七個成年男人聚在一起,那怕是中間有那麼一兩個潔身自好的,總也是免不了人人要置身於煙霧燎繞中當神仙的。而七個將軍湊在一個房間裡,那可就更不得了,此時書房裡的尼古丁濃度之高,從房中那一具具「光榮殉國」的蚊子遺體上就可見一斑。不過,這些蚊子死的還是很有價值的,至少薰死它們的都是高檔香煙。

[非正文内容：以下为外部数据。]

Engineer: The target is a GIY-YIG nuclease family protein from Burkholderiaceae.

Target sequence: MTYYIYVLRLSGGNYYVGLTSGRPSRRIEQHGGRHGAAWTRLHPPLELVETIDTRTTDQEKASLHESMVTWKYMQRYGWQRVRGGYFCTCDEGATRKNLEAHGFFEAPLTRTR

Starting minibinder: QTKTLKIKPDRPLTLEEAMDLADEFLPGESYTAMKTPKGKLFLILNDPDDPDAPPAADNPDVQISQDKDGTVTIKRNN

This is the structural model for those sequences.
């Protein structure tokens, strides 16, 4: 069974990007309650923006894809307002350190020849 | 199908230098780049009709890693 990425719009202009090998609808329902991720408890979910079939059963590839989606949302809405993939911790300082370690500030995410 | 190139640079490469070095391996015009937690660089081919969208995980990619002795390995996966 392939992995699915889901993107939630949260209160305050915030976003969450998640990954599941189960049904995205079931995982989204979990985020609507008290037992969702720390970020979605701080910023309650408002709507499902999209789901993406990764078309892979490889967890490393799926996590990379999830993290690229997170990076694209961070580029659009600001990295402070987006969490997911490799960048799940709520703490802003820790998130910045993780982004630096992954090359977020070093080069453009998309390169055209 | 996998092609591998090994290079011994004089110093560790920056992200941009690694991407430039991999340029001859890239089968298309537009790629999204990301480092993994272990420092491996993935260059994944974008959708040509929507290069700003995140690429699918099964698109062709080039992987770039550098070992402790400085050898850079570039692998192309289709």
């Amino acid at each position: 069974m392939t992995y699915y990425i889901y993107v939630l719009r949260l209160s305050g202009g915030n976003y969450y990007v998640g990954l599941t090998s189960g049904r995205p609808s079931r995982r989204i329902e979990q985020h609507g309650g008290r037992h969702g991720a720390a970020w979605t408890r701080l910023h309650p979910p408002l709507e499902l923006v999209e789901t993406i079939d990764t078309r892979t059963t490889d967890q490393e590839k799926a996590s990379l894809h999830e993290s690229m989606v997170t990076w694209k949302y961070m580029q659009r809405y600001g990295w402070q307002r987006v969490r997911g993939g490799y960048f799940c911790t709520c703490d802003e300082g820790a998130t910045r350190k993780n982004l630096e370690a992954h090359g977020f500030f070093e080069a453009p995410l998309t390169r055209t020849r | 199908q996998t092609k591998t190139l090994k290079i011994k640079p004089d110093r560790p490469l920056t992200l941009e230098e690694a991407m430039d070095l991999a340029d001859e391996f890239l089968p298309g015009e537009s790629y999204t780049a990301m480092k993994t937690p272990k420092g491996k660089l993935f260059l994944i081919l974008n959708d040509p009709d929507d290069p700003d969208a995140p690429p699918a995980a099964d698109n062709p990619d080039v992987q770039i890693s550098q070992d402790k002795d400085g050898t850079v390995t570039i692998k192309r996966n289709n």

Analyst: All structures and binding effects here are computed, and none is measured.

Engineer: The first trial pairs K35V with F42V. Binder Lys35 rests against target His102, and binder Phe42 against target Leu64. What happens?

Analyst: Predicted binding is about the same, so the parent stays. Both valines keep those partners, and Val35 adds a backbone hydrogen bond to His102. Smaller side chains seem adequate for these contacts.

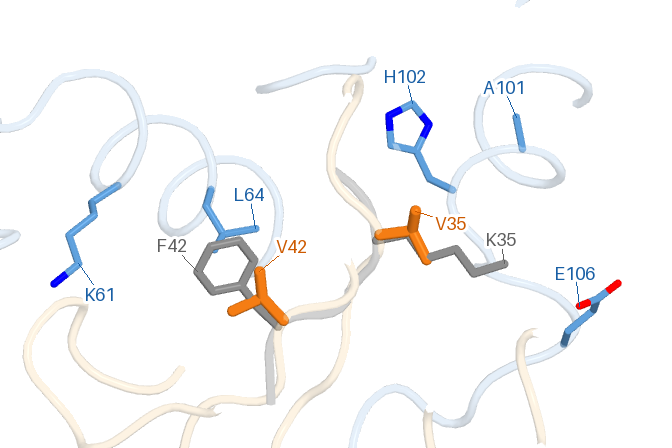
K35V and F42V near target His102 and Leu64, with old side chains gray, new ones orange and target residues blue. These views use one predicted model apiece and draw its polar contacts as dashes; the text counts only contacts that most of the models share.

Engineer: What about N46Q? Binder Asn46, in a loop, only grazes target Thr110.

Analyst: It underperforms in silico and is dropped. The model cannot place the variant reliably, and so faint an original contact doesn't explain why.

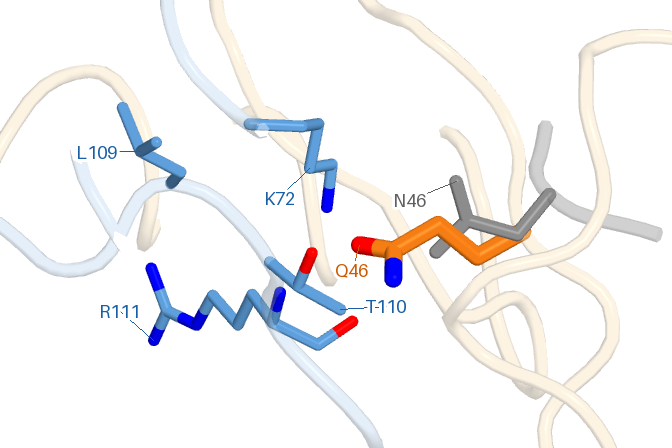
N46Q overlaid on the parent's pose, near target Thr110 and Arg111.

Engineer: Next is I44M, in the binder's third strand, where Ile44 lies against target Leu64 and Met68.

將軍們邊緊皺著眉頭,邊一支接一支地抽著煙。一口連一口地著上好的西山茶。一條泊來的駱駝都快抽完了,門口地馬三寶也被叫進來添了好幾次熱水、沖了好幾壺茶,可大夥兒還是一言不發的僵在原地。
良久。終於有人按捺不性子,率先放上炮了。
「實在不行,派上些人在半路搞他一下,把他們嚇回去不就得了,反正巡視團又不是光是要來我們一個軍,只有不出人命,手尾又乾淨。誰也不能硬說是咱們幹的。」在場的這些人裡只有文頌遠會想出這種招。也就他敢公然說出要用武力「解決」那幾個軍政部派來巡視大員的話來。

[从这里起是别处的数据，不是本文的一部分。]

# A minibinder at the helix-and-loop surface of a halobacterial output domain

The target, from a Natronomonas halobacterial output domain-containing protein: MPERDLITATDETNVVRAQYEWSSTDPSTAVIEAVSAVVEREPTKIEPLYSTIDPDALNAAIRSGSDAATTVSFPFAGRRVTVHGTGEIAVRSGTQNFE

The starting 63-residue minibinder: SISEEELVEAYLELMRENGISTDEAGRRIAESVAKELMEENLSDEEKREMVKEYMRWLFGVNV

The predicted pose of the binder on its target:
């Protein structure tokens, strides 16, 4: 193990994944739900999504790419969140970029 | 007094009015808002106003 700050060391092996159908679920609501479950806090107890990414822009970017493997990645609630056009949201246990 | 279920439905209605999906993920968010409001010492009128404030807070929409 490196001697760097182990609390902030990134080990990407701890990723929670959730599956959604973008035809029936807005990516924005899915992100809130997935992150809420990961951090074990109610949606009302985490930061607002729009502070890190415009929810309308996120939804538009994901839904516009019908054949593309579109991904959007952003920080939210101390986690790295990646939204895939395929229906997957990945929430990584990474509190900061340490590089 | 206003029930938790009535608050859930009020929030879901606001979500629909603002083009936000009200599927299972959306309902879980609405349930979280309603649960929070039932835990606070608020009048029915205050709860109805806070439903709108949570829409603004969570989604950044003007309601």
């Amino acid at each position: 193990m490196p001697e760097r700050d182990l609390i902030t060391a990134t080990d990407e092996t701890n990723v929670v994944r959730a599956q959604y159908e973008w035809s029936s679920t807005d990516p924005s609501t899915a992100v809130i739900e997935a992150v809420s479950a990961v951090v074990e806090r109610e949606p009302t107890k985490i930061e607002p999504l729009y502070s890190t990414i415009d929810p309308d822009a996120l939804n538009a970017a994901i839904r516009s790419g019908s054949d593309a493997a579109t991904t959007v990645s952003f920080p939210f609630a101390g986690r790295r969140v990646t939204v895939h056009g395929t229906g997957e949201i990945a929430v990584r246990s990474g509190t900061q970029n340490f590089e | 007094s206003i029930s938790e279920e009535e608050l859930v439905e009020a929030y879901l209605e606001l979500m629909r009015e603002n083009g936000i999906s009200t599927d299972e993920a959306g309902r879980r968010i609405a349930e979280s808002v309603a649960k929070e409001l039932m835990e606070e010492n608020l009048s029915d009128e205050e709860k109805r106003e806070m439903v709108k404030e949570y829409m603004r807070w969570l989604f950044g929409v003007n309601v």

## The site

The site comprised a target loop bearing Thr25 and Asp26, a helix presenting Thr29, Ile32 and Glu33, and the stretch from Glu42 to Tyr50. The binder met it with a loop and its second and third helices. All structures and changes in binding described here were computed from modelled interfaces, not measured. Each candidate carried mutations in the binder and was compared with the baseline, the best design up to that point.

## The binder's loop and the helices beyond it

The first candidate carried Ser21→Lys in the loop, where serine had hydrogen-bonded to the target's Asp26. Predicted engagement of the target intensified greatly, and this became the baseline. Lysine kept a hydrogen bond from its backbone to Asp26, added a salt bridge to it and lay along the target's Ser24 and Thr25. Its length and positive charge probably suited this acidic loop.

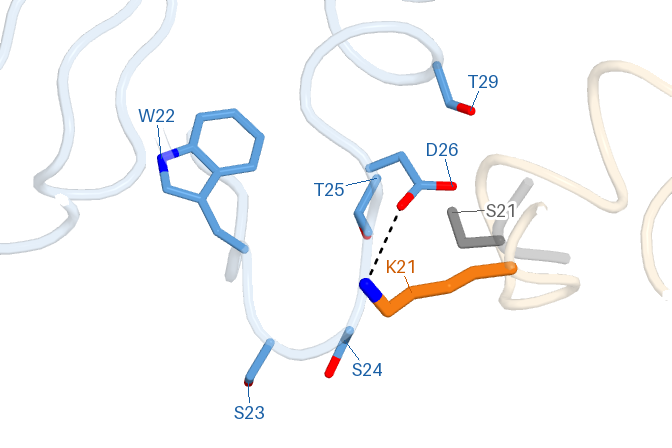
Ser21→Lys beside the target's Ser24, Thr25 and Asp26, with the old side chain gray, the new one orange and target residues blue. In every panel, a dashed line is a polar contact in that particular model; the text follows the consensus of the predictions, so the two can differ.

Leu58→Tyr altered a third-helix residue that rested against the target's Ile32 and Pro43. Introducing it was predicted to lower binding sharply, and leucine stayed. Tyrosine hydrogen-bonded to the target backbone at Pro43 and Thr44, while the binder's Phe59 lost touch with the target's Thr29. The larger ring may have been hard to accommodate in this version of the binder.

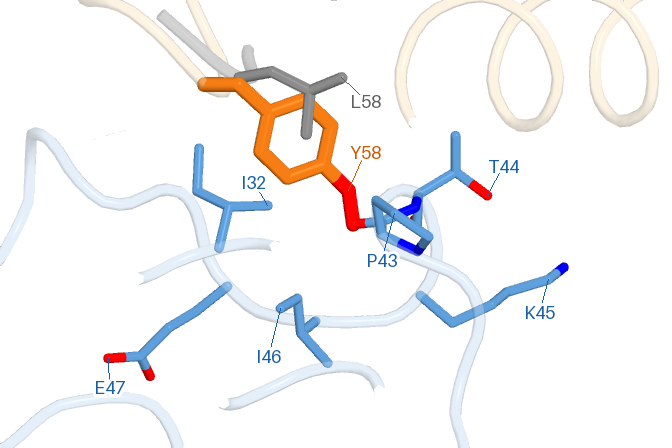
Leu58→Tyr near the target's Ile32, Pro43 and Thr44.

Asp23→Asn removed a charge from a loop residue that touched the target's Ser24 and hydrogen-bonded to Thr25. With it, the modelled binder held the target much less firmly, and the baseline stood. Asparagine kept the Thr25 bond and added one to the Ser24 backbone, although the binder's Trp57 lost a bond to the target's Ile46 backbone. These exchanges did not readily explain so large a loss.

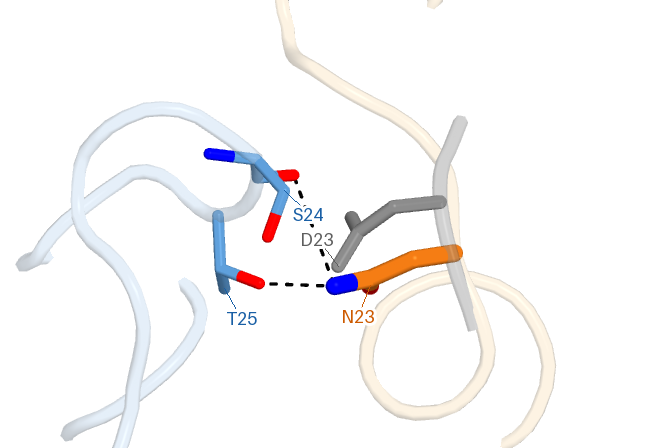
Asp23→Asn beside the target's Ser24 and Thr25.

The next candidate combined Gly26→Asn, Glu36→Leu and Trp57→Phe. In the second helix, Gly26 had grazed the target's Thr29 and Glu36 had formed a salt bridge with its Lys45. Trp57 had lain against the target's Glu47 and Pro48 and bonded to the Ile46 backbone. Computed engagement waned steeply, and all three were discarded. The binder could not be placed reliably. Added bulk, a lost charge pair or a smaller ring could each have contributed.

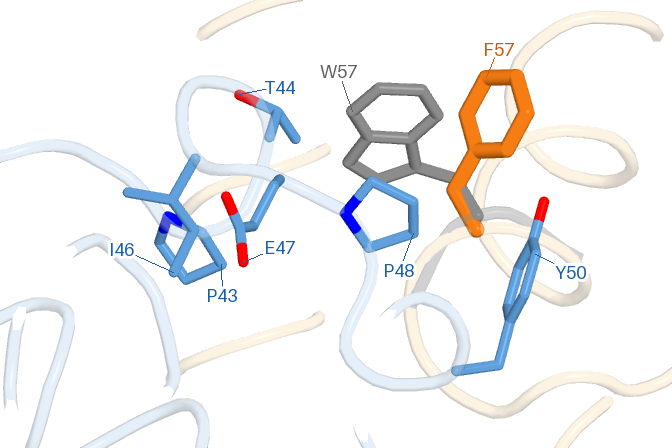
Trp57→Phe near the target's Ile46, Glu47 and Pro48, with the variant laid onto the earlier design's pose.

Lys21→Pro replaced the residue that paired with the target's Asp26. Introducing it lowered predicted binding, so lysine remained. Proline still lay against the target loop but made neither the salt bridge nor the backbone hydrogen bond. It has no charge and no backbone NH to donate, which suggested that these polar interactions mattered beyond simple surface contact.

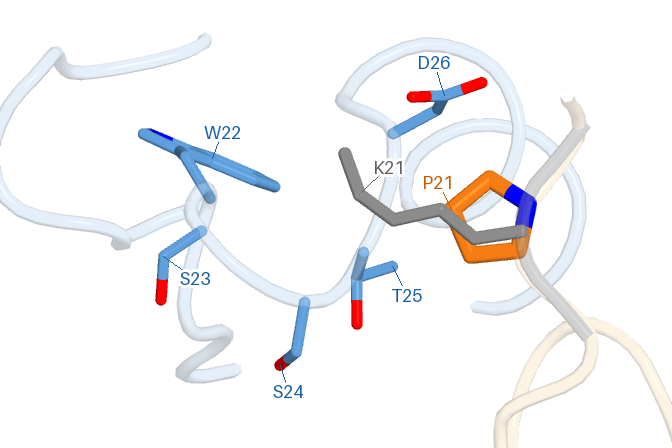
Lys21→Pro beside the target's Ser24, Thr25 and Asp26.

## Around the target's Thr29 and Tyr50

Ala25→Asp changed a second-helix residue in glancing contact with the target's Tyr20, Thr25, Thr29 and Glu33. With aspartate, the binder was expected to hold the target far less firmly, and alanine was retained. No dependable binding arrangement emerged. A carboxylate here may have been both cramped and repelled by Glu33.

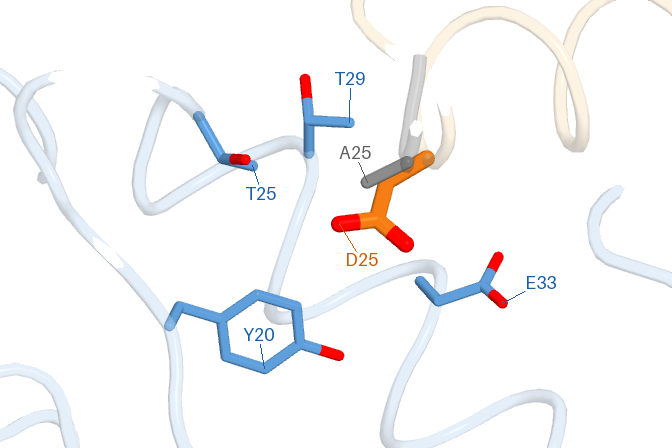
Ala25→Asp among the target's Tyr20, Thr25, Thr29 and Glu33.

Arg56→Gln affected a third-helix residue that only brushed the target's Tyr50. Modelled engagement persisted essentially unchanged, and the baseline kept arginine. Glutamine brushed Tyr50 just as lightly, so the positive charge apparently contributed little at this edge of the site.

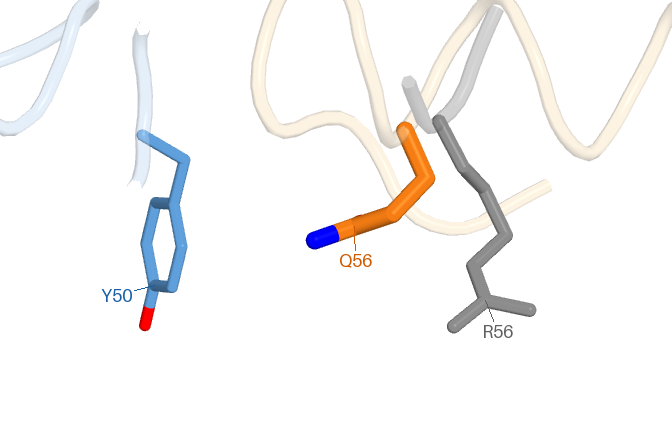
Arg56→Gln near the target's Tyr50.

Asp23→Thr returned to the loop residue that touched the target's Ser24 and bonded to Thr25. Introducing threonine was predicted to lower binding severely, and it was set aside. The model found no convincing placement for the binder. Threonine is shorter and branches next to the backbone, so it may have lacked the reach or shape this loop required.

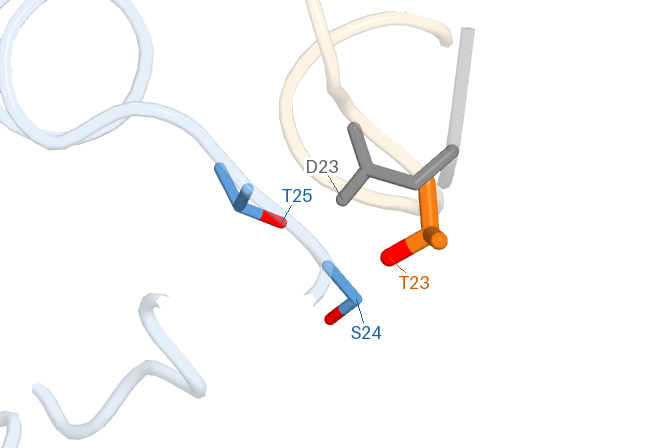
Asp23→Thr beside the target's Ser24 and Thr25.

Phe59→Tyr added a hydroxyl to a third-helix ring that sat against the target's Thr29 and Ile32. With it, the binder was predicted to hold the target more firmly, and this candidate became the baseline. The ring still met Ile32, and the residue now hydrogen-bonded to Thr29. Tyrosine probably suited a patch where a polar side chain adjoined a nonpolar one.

「文夫,你的主意太餿。莫說軍政部的來人身邊有一個加強連地憲兵和幾十名衛士保駕。你派地人少了拾掇不下來。人一多了根本就保不了密。就是拿得下來,對方可是兩百號拿著槍的大活人了。想做到一個人不死、又談何容易。只要死了人,那就是天大案子,軍委會、軍政部、行營都沒有不一查到底地道理。你這麼幹不是了事,只回把事越鬧越大。」在新二十軍裡除程家驥、錢紳外,敢這樣對炮筒子文頌遠直駁其非地,也就只有和文頌遠血裡火裡搭了兩年搭地馬思遠了。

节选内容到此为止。